【電書化】運命のイタズラ電話に甘いおしおきを

水田歩

蒼人一色の日々25

 慌てて座り直す。
 ……足の合間が蒼人の太ももに当たっている。
 筋肉が捩れるのも内腿にダイレクトに伝わってしまう。
 灯里は妙な気分になってきた。

 ぐん!
 再び、蒼人が間近に迫ってきた。
 彼の端正な顔が目を閉じろと言っているようで、灯里は目を閉じる。

 男の唇がさっと、彼女の唇に触れていく。

「ん」
「二回」

 蒼人が去っていく。
 風のように触れては、つかまえる前に通り過ぎていく。
 灯里は三回目からは目を閉じ、うっとりした表情でキスを待つ。

 ぐん!
 三十回ほどしたあと、蒼人は起き上がれなくなった。

「うわー、筋肉落ちてる。やばいわ」

 唸っている男がいたが。
 セックスの時のように汗まみれで真剣な顔が近づいてはキスを奪われて、灯里としてはヘロヘロになっていた。
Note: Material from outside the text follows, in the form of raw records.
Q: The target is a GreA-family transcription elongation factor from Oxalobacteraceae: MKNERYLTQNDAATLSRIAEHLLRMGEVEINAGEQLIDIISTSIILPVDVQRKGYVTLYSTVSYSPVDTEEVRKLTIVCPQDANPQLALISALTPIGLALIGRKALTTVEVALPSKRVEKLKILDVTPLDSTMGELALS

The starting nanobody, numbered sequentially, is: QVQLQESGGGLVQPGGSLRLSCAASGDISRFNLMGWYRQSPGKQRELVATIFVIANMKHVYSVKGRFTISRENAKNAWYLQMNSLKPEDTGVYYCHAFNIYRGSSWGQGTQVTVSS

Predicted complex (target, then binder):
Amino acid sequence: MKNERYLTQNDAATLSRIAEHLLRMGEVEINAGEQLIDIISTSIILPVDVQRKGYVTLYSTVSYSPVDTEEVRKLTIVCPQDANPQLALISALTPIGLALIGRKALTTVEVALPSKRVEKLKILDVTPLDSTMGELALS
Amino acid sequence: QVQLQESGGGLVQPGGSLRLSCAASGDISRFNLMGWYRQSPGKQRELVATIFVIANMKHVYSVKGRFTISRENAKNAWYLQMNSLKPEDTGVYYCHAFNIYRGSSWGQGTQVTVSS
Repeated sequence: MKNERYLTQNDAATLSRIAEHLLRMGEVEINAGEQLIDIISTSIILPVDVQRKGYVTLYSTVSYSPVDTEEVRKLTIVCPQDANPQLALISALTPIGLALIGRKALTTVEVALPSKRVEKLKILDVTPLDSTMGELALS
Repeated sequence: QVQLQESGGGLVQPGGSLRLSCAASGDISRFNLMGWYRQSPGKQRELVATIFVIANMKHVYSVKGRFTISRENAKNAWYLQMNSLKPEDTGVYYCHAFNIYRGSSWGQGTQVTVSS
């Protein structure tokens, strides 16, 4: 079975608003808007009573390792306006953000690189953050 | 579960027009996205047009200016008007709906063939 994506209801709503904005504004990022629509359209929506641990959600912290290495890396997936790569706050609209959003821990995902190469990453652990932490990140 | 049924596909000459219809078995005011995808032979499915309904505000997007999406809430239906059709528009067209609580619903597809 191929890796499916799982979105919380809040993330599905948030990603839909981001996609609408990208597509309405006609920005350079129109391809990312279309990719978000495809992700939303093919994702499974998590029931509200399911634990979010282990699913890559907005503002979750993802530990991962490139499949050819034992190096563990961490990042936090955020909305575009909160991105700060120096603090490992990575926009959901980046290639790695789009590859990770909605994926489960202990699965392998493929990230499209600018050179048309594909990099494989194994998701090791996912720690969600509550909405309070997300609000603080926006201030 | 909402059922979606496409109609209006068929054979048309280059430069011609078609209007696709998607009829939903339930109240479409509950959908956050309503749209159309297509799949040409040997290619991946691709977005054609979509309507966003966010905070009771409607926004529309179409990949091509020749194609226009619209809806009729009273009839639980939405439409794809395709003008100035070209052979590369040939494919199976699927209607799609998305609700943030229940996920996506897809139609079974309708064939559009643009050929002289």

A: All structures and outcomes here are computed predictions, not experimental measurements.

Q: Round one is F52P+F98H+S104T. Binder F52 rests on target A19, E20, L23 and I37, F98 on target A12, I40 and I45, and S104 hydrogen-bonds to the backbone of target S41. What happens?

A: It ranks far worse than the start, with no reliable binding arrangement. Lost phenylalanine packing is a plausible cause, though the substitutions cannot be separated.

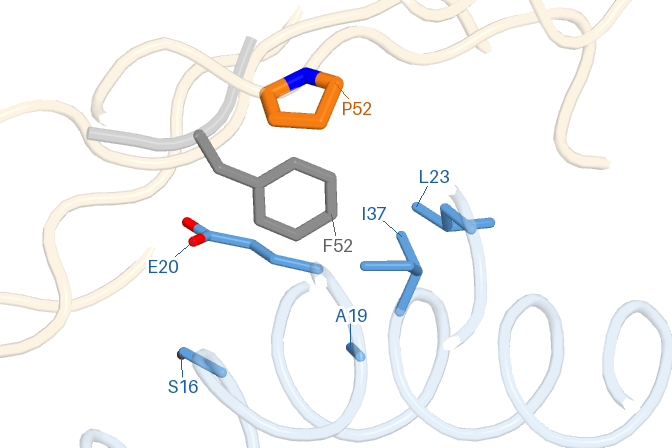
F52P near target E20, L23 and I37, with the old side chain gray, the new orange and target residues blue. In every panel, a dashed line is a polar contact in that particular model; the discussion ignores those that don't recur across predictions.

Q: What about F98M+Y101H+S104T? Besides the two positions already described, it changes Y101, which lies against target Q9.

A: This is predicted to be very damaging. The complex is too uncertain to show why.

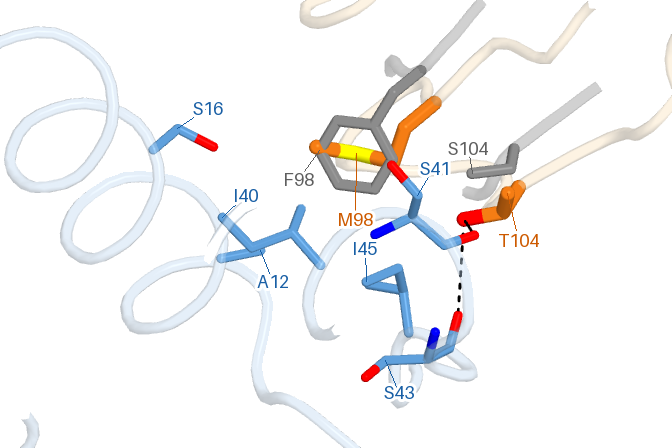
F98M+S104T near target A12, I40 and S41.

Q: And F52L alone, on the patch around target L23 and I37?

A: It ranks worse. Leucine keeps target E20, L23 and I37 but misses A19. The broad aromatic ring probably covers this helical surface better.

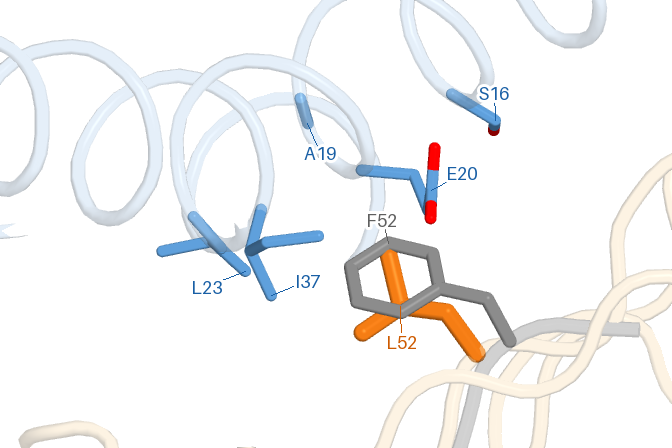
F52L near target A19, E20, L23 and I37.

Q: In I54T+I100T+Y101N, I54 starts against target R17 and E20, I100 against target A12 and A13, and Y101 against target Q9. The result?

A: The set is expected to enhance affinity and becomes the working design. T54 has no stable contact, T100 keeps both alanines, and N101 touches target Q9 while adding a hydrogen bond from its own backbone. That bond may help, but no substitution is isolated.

「でも、灯里にキスできるし、真っ赤になった顔が見れるし、なにより太ももの感触が最高」

 キリリとした顔で言われましても。
 本人が多少えっちに楽しみながら筋トレしてるのに。
 灯里は『すっかりやましい気持ちになりました』などとは言えない。

 真っ赤な顔を明後日の方向に向けてしまった灯里を、蒼人はどう思ったのか。